It is always important to know when somethings has reached its end. Closing circles, shutting doors, finishing chapters, it doesn’t matter what we call it. What matters is to leave in the past those moments in life that are over. Paulo Coelho
Two days ago, I finally turned the last page of a painful chapter in my life. It lasted longer than it should have, but it was extremely difficult to end as there were still many things left unsolved and many things left untold. I wanted a proper ending with a sense of closure but it was not to be. As it happened, he was actually the one who stopped the story as he knew that I had reached the end of my tether. So he chose the pre-emptive strike to finish it himself so he could gain a form of control.

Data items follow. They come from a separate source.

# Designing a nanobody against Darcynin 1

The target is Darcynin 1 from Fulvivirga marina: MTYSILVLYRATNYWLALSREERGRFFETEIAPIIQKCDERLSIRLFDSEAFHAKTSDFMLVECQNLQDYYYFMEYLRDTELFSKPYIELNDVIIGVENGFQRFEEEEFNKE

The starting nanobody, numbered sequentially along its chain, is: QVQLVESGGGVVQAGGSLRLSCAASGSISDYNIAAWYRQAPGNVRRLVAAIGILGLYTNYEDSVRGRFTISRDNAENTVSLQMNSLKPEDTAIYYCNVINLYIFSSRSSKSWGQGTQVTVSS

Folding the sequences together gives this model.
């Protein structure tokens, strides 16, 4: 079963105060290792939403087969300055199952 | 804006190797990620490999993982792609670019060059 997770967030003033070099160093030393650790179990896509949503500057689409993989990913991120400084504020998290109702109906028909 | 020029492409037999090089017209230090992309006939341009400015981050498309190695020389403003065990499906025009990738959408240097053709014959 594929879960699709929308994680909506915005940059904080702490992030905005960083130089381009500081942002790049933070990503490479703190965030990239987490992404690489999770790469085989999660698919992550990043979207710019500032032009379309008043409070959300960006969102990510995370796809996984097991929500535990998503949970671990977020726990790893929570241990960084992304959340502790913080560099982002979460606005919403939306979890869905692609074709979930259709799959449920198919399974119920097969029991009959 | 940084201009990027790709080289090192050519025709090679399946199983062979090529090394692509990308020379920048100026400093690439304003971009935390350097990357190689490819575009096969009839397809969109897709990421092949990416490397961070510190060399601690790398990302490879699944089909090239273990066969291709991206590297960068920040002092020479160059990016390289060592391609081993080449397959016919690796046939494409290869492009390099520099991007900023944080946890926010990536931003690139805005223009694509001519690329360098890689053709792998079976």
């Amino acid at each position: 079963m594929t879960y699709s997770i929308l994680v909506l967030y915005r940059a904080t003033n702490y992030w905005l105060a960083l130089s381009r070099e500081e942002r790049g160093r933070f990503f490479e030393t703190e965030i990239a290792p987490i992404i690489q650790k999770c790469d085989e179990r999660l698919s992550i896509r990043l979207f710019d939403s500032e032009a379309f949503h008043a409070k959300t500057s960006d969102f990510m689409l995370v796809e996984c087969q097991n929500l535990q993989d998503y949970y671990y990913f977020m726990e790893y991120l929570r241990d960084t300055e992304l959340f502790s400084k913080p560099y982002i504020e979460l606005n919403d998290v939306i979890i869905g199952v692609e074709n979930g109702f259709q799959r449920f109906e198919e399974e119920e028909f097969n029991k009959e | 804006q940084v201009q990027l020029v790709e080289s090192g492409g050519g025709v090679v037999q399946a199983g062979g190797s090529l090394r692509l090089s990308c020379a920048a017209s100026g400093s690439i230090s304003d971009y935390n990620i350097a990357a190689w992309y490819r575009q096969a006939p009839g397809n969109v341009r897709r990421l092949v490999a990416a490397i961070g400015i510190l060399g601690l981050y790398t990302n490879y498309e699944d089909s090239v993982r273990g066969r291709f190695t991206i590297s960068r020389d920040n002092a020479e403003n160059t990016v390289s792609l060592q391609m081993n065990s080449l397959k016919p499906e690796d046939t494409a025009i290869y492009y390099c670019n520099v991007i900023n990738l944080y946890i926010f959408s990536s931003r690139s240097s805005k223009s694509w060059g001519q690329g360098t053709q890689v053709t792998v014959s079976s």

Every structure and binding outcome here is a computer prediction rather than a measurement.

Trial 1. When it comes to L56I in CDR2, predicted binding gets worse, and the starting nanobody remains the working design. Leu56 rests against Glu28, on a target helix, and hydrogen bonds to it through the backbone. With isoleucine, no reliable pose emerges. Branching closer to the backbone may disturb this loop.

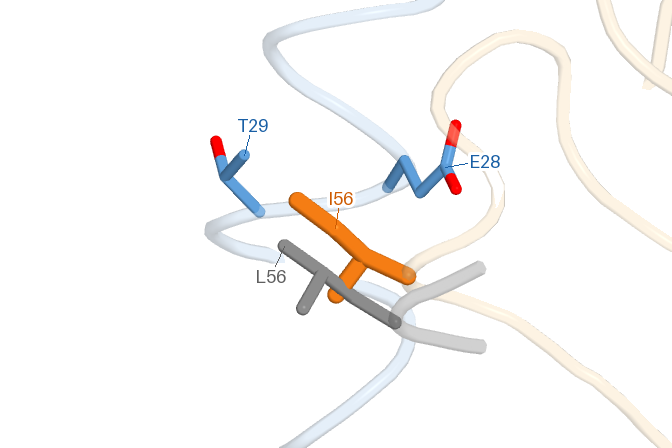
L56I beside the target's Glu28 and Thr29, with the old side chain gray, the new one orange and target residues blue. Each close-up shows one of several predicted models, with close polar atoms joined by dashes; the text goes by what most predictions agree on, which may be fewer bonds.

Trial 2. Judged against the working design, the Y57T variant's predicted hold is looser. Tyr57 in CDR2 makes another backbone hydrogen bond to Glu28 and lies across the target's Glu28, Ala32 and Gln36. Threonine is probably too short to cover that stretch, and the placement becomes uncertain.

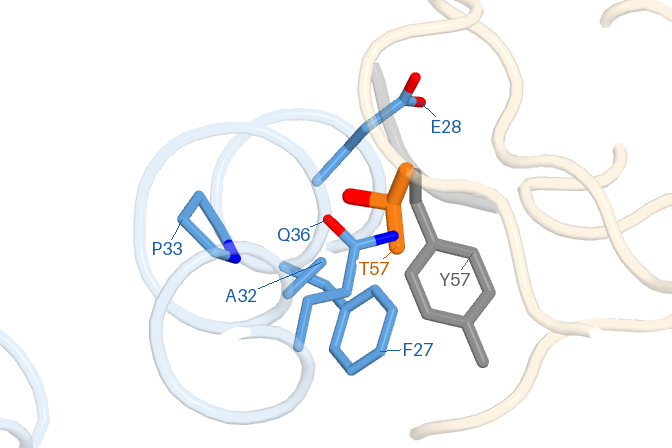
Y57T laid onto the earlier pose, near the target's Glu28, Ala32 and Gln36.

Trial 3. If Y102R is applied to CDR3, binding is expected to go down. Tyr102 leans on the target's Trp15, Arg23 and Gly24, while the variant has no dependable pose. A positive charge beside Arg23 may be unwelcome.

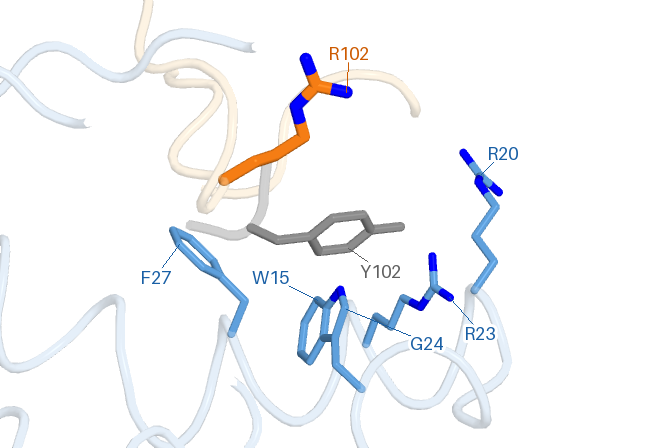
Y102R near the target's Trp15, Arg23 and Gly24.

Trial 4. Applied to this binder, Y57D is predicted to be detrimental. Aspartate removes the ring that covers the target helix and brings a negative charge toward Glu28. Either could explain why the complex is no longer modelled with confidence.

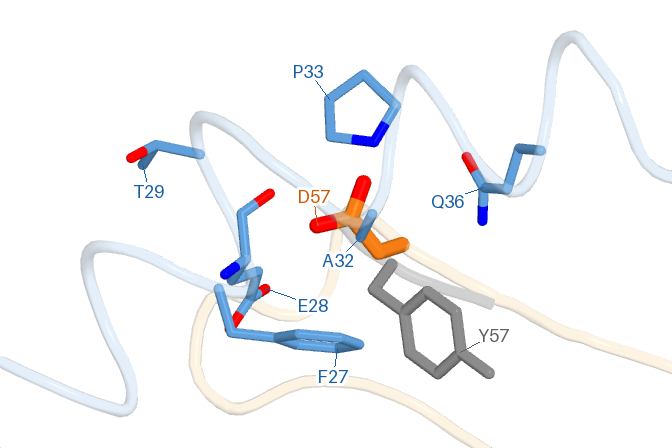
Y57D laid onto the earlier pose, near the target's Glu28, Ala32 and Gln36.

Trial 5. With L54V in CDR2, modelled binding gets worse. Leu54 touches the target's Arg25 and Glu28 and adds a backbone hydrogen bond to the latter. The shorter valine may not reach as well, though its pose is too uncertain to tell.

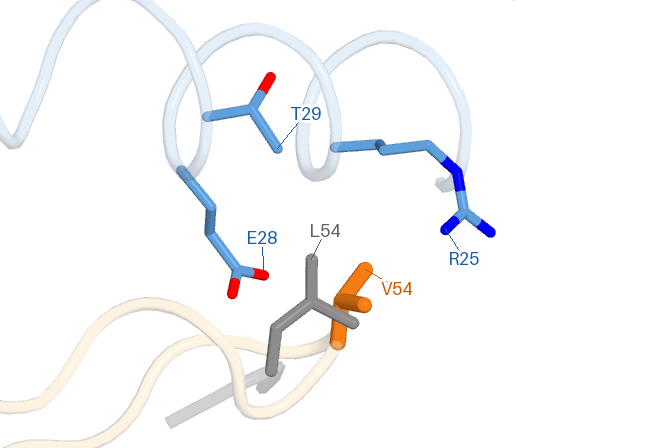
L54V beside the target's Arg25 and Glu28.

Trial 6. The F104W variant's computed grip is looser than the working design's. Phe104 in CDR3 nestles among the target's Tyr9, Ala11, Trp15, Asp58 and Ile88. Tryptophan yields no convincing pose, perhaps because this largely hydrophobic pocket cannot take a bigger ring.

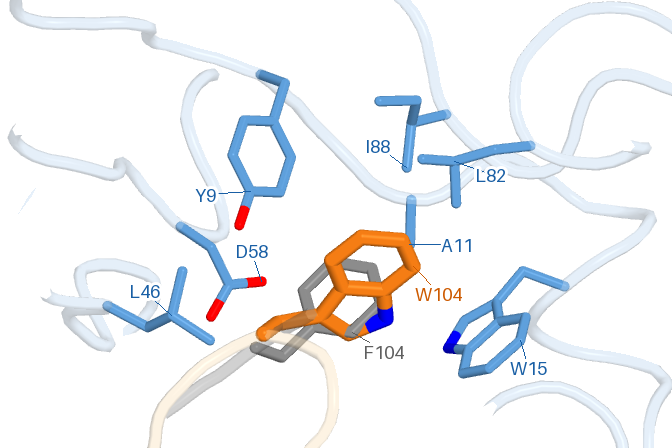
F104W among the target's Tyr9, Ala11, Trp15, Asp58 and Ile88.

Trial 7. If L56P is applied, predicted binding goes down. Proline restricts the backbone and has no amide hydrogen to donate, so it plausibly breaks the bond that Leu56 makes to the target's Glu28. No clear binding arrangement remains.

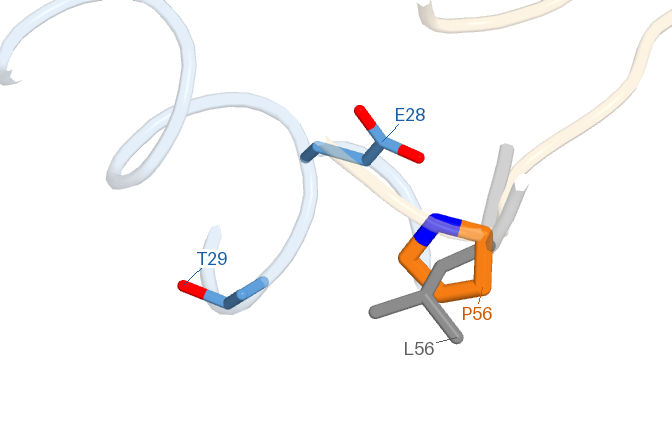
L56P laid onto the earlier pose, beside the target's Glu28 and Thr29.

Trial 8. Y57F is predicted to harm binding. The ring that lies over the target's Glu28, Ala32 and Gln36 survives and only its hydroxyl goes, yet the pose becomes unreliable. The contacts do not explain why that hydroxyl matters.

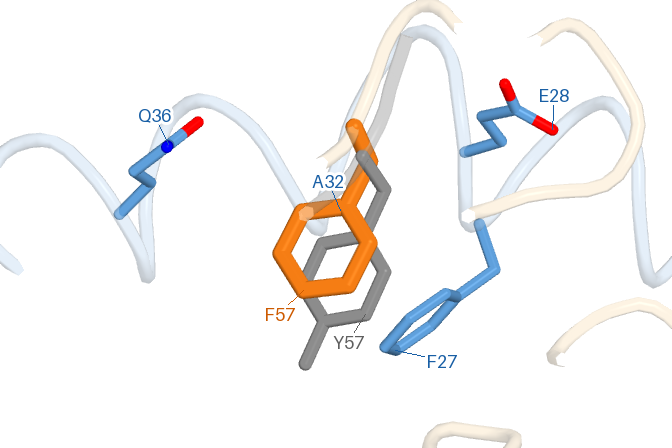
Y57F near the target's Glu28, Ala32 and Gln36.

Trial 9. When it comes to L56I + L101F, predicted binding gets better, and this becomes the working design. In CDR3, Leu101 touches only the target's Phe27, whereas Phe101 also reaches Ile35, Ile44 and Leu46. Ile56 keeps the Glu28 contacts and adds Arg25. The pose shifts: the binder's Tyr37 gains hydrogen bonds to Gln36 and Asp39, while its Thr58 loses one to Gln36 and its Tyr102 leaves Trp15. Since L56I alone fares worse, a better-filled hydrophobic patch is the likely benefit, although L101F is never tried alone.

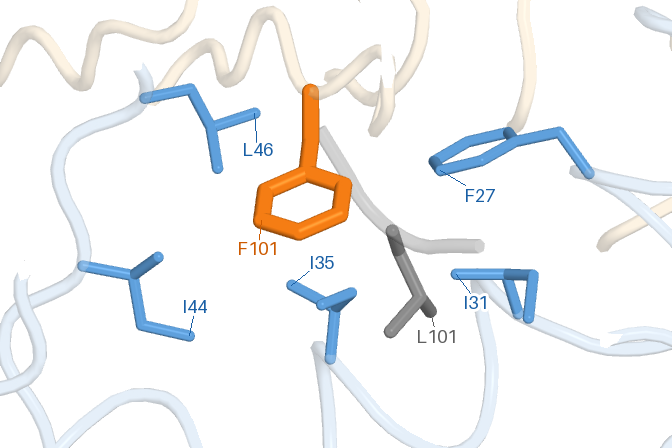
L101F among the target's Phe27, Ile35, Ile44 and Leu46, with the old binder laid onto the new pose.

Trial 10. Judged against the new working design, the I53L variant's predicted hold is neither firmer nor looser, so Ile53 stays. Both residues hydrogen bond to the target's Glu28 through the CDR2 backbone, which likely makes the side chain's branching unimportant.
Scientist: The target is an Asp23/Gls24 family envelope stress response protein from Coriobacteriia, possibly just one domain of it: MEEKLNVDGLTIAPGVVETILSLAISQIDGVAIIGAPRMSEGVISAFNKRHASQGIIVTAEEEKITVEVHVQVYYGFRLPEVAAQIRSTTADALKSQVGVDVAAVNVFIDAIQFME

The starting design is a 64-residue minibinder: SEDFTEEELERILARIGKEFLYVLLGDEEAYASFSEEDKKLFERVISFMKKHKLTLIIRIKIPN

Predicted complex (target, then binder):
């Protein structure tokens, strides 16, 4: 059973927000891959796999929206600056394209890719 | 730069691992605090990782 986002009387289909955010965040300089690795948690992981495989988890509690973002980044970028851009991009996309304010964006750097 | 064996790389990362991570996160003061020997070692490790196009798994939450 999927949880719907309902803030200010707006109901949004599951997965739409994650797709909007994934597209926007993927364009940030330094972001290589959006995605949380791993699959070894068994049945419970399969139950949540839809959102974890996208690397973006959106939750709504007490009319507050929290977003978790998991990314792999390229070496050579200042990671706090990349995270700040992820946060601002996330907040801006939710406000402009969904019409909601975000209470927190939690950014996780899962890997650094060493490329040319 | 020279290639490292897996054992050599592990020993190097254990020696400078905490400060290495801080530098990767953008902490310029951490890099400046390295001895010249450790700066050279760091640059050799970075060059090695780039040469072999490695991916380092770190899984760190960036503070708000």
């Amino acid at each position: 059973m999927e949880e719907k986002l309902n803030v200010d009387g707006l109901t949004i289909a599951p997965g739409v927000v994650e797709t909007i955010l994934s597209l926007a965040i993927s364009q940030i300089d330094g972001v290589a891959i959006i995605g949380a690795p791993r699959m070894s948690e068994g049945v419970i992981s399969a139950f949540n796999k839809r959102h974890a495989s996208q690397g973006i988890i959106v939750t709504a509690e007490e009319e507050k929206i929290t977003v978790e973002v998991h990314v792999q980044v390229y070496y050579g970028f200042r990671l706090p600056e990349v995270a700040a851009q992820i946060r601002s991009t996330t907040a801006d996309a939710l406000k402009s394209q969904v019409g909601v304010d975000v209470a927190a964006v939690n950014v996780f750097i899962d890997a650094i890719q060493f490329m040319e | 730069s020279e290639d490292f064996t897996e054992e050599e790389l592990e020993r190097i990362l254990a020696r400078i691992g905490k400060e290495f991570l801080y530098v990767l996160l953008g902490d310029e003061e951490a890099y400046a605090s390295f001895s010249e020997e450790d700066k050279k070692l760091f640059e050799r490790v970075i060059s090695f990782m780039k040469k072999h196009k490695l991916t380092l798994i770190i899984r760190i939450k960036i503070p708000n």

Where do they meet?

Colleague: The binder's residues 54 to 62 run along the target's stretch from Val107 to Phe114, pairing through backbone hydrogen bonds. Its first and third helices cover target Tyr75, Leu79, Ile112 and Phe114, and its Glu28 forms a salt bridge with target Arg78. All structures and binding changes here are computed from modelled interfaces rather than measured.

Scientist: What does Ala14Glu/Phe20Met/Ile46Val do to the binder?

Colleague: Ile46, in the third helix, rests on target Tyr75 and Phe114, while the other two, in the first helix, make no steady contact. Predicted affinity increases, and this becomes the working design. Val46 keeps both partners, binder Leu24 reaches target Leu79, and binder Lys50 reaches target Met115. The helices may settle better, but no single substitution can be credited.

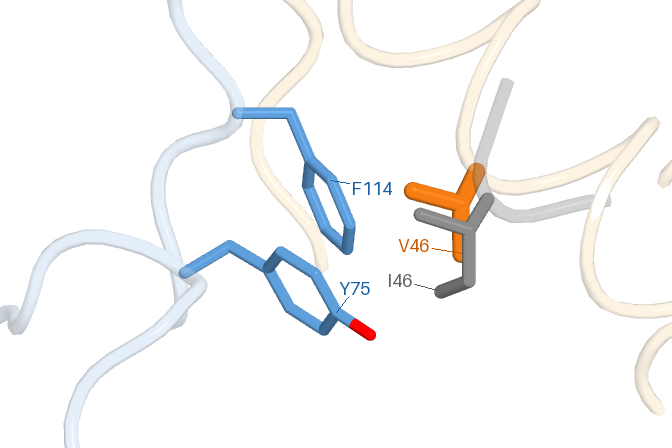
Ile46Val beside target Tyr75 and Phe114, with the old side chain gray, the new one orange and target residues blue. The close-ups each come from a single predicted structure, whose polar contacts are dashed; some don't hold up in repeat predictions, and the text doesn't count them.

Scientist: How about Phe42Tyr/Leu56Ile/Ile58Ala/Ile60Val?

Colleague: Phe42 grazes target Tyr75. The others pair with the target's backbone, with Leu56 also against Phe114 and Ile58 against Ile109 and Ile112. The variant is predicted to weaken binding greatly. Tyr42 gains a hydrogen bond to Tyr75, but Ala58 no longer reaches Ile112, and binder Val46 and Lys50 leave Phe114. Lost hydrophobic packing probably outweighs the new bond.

I have no regrets. I did what I thought made sense at the time. It started like a fairy-tale story with promises of a long life love and amazing adventures but ended in resentment, dystopian chaos, betrayals and agony. I believed in the reality of our relationship. Unfortunately, my reality was not his. He forged his own reality, fabricated his persona and there was no room for me in his story, only for his own needs. I thought I was the main character in his chapter but there were many more. They took precedence in the story development and I lost control of my own future. I very nearly lost my mind and my life too.
Even after I worked out that he had Narcissistic Personality Disorder, I still believed that there was a way to salvage our story and move towards a happy ending. He apologised and recognised his past mistakes. He was sorry for the pain he had caused me with his dishonesty and promised that he would be honest from now on. However, he could not empathise with my pain. It was alien to him. He had an intellectual awareness of the suffering he had caused but he was unable to relate to it on an emotional level. So, the story kept repeating itself in a typical cycle of idealisation and devaluation. Every time I thought that I had finally reached the point when I could trust him, another lie came to destroy all hope of a good ending. Therefore, short of a good ending, I decided to end the story before more harm was caused.
I read in a blog called Peaceful Dumpling that it can sometimes help to name different chapters in our lives and that by doing so we can truly and irreversibly end it. “Labelling specific times as chapters is a form of compartmentalising and it helps us visualise and store all the activities and emotions that come with the time period.” So I will entitle this particular chapter in my life “The Painful Years with B” and finish the story here. Someone else is undoubtedly going to make him a painful chapter in their life. I feel sorry for that person but there is unfortunately nothing I can do to prevent this. He cannot change. The abuse is inevitable.
I have packed my memories with him in the book of my life and I am now looking forward to a new chapter. The worst is over and the best has yet to come. I cannot change what happened and the bad choices I made but I can change the future. I deserve a better story where I am respected and loved. A story without lies, duplicity, deception and deviousness.